2015 Sundance Film Festival Excellence In Editing Award Dramatic
The film starts brightly, the likeable main characters being obsessed with retro hip-hop and some funny scenes and feels like House Party Kid and Play if anyone remembers that, it all gets quite similar to the series Snowfall for the middle section i.e. young nerdy guy gets tough with drug/gang people and there are some good actions scenes a bit like Crank and then will he get the girl scenes but then it gets political towards the end and although I see what the message is (no spoilers!), I fast forwarded the end a bit as I really set out to watch a high school comedy which this film kind of achieves for the most part.
Well made and acted film with good comedy drama sections but a serious message at the end. Overall it needs to make its mind up what it actually wants to be, but original, not bad at all and there is a twist 3/4s of the way through which I enjoyed.
Dope exists as a very different coming-of-age tale both unique and strange. Upon first glance, I thought the movie took place in 1990’s Los Angeles with the presence of clothing, hair and accessories from that decade. As it turns out these are only elements of high school kids that adore the 1990’s. Black and latino, they are the new nerds of the 21st century with their stellar grades and outsider mentality, doomed to the issues of inner-city life. But what could have been a new and smart take on Revenge of the Nerds ends up being a bit of a mess in trying to say and do too much.
Our plucky protagonist is high school student Malcolm (Shameik Moore), a flat-top kid who appreciates old school hip hop and favors writing school papers about Ice Cube’s “Today Was A Good Day”. He’s an exceptionally smart kid who has dreams of Harvard, but everyone, including his school advisors, believe it to be a hopeless dream. School cops don’t take him seriously and drug dealers push him around. And, yet, Malcolm continues to push on with his nerdy friends and their band of oddly uplifting and explicit lyrics. They are an odd lot.
And the plot is even odder. Malcolm becomes mixed up in a violent drug deal gone wrong. The prospect of having sex with a woman apparently makes him willing to throw himself into parties of drugs, gang violence and the potential of being arrested. His goals than shift between making out with the hottest women of the gangster life, making it into college and selling drugs off on the online black market. Somehow all of this culminates into a message about racism and classism with an ending that comes off more cynically sad than cleverly wise.
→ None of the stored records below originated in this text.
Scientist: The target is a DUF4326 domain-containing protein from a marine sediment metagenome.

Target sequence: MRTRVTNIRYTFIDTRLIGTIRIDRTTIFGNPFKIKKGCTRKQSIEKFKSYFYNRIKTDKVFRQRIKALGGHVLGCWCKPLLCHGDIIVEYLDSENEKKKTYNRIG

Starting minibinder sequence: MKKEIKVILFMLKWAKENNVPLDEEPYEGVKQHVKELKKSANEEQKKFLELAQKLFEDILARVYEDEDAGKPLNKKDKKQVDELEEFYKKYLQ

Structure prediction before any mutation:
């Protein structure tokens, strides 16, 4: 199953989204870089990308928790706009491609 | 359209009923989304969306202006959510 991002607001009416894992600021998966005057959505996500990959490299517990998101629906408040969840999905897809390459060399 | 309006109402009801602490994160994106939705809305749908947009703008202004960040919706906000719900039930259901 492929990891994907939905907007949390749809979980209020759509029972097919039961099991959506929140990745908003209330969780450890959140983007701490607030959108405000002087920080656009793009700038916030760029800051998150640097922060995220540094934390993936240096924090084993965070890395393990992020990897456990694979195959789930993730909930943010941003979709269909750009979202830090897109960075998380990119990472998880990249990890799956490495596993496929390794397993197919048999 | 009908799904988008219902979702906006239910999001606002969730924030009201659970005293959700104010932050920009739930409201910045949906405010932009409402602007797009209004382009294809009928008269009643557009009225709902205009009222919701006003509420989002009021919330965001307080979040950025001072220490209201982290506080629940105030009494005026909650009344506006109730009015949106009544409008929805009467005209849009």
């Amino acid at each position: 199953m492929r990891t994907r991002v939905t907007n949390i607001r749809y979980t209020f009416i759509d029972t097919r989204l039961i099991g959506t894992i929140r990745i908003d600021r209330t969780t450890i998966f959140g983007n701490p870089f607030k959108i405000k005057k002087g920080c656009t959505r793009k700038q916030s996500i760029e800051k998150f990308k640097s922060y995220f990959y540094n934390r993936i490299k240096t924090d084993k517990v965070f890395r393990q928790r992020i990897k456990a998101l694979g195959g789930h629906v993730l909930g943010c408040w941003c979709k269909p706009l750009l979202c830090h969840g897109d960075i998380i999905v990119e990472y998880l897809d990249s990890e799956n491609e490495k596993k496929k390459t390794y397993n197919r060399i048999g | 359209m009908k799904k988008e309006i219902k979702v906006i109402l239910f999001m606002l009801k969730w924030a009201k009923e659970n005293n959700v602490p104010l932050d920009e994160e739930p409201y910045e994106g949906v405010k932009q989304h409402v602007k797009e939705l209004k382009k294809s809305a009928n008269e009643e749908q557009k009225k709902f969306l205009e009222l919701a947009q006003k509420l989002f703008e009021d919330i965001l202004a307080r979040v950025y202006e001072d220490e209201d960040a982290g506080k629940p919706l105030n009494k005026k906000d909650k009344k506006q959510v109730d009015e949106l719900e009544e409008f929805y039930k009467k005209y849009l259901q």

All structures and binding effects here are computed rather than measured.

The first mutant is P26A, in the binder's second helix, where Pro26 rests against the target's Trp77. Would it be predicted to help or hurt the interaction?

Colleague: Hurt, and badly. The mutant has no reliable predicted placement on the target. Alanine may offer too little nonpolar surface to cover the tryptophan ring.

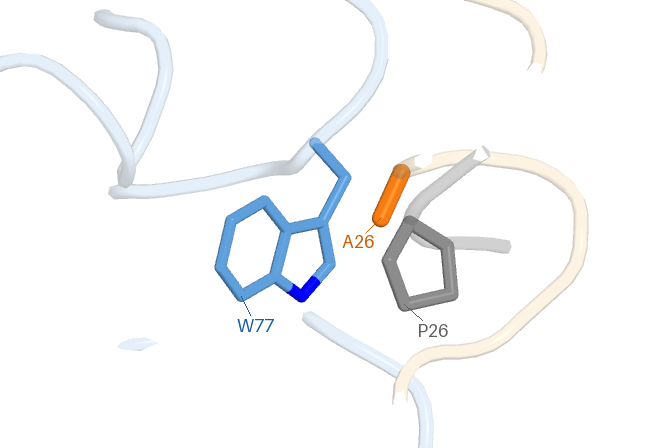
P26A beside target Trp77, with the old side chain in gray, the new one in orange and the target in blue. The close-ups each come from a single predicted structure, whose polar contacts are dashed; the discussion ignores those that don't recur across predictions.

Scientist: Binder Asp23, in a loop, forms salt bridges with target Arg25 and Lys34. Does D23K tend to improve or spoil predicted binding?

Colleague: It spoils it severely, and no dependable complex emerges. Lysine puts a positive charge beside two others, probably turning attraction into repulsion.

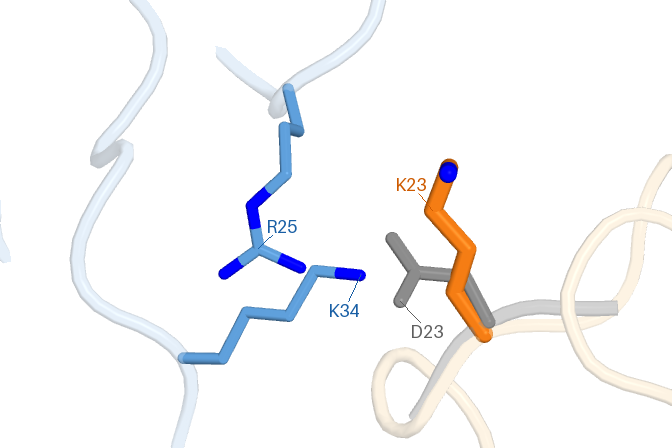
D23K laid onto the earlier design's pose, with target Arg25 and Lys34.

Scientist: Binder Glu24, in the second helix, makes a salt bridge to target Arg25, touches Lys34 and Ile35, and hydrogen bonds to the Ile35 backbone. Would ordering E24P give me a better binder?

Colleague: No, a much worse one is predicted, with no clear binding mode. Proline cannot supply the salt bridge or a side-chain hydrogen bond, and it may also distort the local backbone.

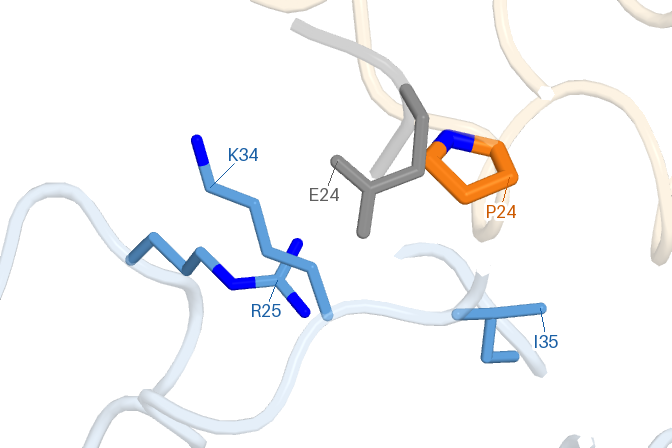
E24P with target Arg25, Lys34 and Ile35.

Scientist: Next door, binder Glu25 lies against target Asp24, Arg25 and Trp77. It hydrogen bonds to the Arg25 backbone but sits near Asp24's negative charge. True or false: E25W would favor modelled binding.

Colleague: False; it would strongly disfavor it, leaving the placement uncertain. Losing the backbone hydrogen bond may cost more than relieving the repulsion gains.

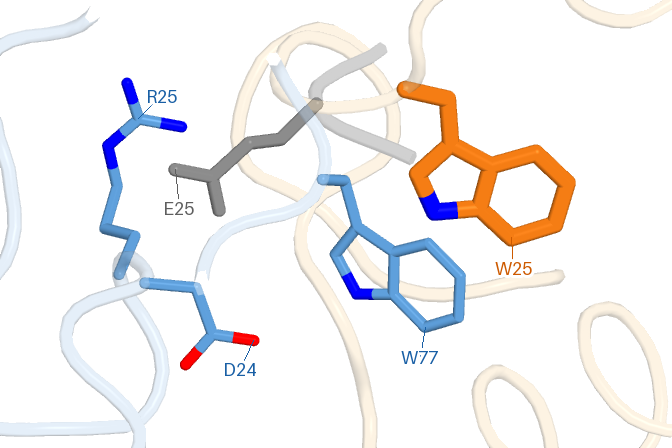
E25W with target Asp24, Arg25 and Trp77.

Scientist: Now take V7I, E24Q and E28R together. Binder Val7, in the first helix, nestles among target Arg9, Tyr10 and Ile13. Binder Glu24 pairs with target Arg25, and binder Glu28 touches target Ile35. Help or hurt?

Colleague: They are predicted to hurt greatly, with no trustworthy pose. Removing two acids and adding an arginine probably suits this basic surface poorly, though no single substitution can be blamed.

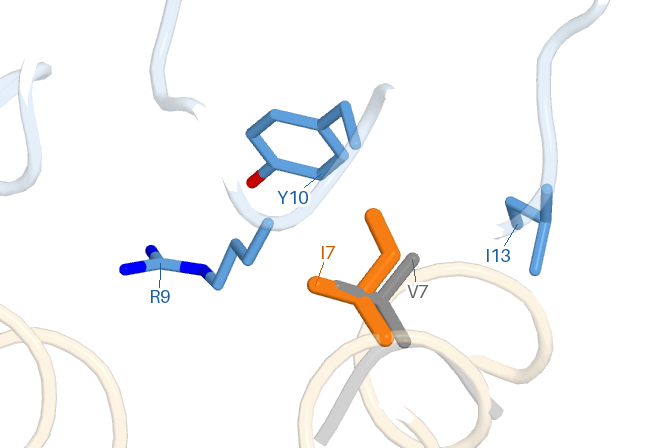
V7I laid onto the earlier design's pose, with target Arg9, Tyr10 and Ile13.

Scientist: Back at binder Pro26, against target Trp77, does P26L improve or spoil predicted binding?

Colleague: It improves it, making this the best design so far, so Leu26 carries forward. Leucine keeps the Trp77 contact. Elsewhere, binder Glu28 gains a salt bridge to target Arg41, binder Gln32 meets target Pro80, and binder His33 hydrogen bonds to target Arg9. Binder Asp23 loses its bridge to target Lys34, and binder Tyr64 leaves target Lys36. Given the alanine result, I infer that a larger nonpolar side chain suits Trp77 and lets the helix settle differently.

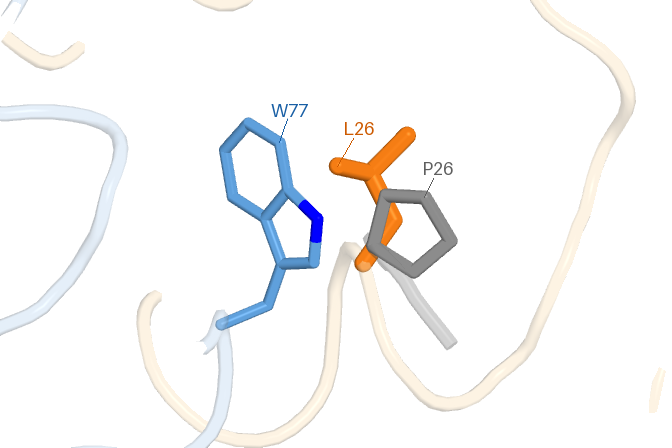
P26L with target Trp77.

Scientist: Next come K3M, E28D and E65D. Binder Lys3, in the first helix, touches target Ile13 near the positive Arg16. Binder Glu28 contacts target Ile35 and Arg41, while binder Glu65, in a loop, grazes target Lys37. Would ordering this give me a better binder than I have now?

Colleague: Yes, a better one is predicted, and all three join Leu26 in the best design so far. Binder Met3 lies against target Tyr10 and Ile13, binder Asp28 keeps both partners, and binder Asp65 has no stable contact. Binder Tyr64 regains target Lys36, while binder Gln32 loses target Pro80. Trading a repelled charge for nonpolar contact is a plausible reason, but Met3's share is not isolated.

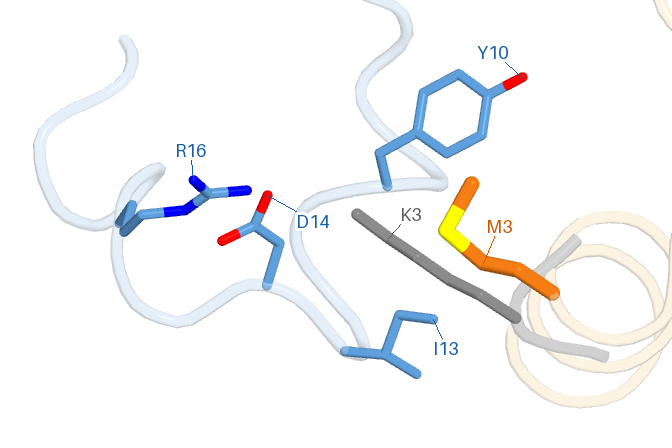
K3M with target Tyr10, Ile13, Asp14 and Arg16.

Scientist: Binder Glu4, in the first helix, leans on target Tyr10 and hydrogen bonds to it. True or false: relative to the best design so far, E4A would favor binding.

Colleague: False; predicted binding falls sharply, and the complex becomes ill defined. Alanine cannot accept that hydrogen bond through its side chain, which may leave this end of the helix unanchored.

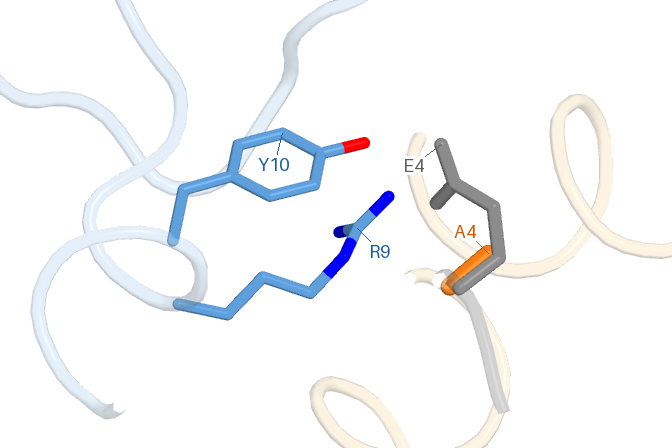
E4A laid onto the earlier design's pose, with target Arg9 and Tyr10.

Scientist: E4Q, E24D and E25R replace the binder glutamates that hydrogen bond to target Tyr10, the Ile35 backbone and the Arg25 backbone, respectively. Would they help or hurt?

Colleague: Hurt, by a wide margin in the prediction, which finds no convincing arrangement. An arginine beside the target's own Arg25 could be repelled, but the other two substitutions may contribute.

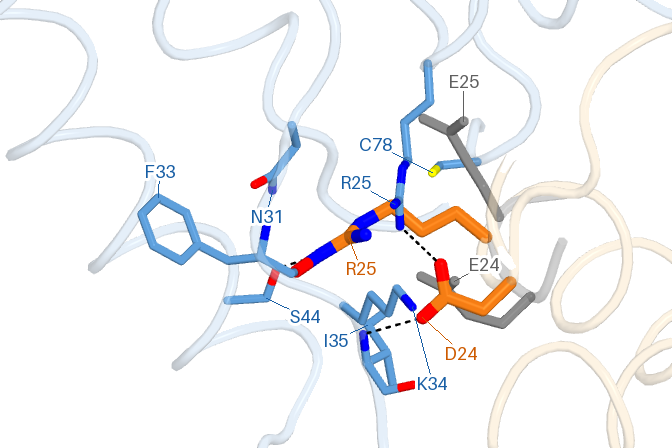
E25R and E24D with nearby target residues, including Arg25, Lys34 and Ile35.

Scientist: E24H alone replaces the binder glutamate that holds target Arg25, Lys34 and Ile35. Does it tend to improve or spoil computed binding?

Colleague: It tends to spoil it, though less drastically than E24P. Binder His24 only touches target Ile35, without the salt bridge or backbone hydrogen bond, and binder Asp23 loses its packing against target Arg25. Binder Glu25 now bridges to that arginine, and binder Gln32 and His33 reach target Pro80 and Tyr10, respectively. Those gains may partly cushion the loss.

The picture almost comes off as a millennial twist on Revenge of the Nerds and Porky’s, almost as if it were a parody of placing a politically correct vibe on 80’s comedy. But then the movie becomes more stylistically action-oriented when real gang violence breaks out with bloody gunfights. Death is treated as a more common ordeal as the picture opens with a nerd meeting his end and the other nerds attempting to woo his mother for his comic book collection. And then there are more stylistic choice of rewinding events from different angles, wild drug-fueled sex, music-making montages and a corporate hostage negotiation of ill-gotten gains in the form of bitcoins. This movie refuses to be defined or pick a tone. Maybe it doesn’t want to, seeing itself as a defiant outsider and rebel of the teen movies.
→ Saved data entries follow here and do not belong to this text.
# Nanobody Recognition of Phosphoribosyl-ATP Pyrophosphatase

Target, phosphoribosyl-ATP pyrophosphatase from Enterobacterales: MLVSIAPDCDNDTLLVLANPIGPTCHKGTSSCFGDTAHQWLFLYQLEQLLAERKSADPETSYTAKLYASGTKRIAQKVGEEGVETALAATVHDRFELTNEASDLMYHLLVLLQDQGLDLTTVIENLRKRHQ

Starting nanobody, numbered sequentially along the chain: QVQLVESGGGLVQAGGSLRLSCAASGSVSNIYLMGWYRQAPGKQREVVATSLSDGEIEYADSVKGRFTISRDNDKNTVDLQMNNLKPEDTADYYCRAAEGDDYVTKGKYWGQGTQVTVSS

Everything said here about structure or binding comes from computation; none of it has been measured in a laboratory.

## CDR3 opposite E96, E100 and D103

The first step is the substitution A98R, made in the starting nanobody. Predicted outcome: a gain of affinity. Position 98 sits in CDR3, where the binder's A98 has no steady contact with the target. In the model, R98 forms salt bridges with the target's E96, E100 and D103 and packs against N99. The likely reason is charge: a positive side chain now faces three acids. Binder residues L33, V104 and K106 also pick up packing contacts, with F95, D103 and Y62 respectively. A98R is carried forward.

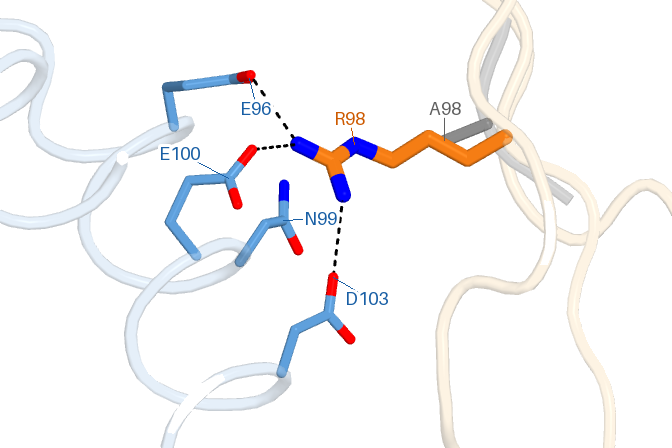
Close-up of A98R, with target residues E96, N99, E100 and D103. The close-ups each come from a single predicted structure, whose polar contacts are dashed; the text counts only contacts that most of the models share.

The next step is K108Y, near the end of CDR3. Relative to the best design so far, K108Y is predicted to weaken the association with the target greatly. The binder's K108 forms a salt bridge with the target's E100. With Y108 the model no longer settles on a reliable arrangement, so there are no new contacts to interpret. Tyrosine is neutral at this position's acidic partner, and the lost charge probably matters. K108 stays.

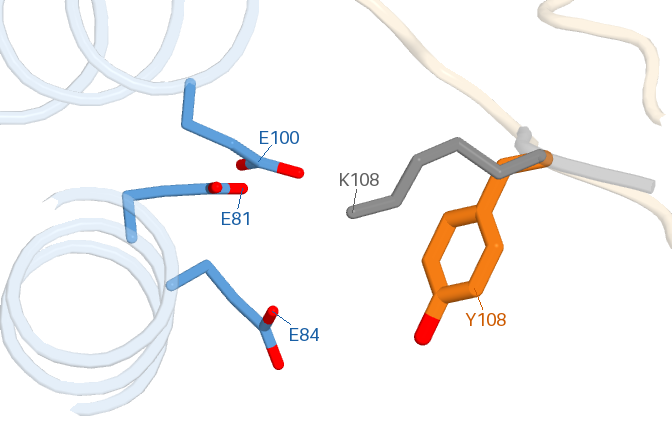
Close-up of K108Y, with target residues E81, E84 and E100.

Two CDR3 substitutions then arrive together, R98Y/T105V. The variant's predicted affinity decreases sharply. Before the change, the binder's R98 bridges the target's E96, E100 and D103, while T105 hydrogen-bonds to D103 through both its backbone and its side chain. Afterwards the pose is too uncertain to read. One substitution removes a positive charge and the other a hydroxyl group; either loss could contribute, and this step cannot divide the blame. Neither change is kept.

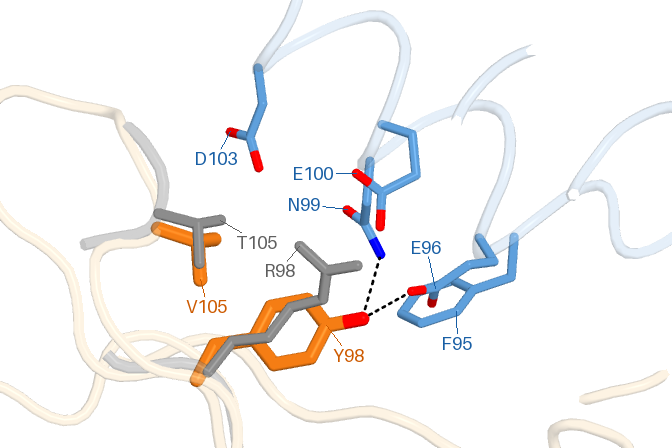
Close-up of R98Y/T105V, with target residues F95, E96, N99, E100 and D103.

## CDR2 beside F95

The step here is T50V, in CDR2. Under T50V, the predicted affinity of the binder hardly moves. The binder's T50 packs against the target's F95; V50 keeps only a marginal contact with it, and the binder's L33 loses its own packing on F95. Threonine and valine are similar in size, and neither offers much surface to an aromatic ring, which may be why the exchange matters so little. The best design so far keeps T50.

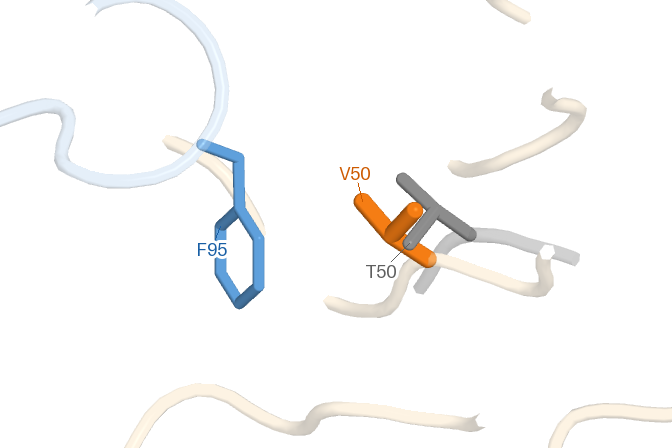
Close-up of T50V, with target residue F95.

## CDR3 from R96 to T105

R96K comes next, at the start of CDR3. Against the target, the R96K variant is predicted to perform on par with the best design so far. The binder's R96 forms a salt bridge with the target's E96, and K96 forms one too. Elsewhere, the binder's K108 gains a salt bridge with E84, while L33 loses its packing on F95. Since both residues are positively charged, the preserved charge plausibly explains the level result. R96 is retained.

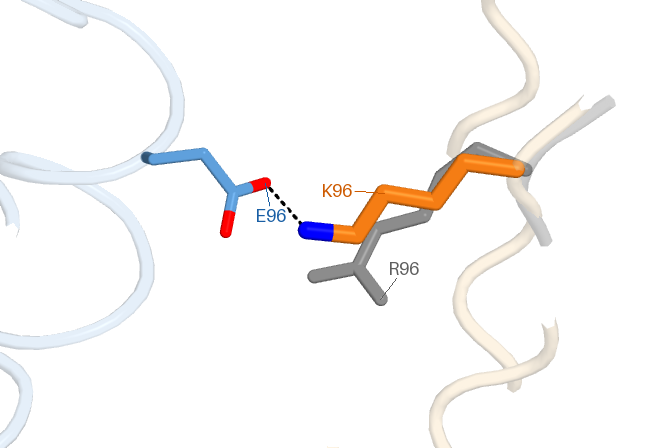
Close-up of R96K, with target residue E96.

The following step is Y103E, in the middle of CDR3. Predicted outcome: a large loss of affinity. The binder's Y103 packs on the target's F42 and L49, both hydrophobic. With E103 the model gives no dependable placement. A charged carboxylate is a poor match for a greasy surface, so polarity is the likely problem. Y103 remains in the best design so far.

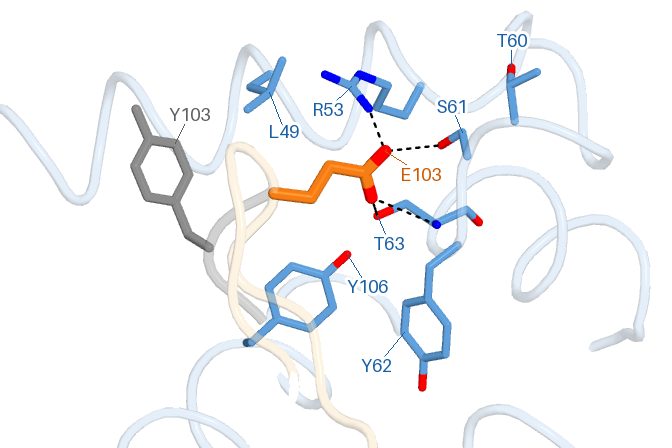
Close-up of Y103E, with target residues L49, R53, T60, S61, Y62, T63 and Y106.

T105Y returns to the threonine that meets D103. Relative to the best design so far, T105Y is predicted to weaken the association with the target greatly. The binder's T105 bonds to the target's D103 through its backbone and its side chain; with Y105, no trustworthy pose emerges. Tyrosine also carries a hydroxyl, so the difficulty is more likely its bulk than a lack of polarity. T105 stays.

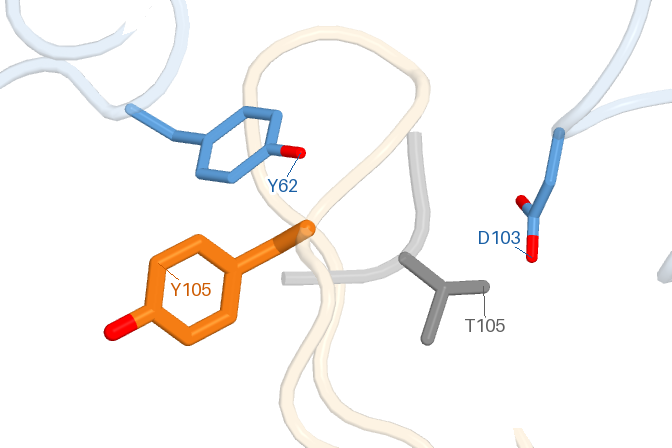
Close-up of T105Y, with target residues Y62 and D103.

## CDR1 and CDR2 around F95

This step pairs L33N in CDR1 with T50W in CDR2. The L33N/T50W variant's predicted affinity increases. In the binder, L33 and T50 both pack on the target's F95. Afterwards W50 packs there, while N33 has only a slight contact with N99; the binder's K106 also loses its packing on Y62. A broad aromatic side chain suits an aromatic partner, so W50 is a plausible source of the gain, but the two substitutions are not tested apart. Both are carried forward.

Thankfully, Dope has charm in its smattering of characters. It’s hard not to root for Malcolm as he struggles to use his head while keeping it low enough to not get killed. When presented with a terrible situation, he makes the intelligent decisions to work through it. He has the courage and determination to turn a bag full of drugs into his ticket to college. He can talk the talk and walk the walk when dealing with everything some seedy dealers to corporate manipulators. I also dug his band of nerd warriors that include a wisecracking latino, a quick-witted black lesbian and a curly-haired white stoner.
Dope is hard to pin down in its tone, harder to follow in its progression and nearly impossible to comprehend its character motivations. The likability is fairly high with characters you want to succeed, but at what I’m not entirely sure. Should Malcolm’s music group take off or should he excel at Harvard in an undisclosed profession? Should he become an expert drug dealer or major in corporate finance? Even the grand finale of his college goals are kept vague as a challenge to the audience. I really do like the pluck and charisma of Dope, but I still found it frustrating how it couldn’t decide on one of the five movies it was trying to be.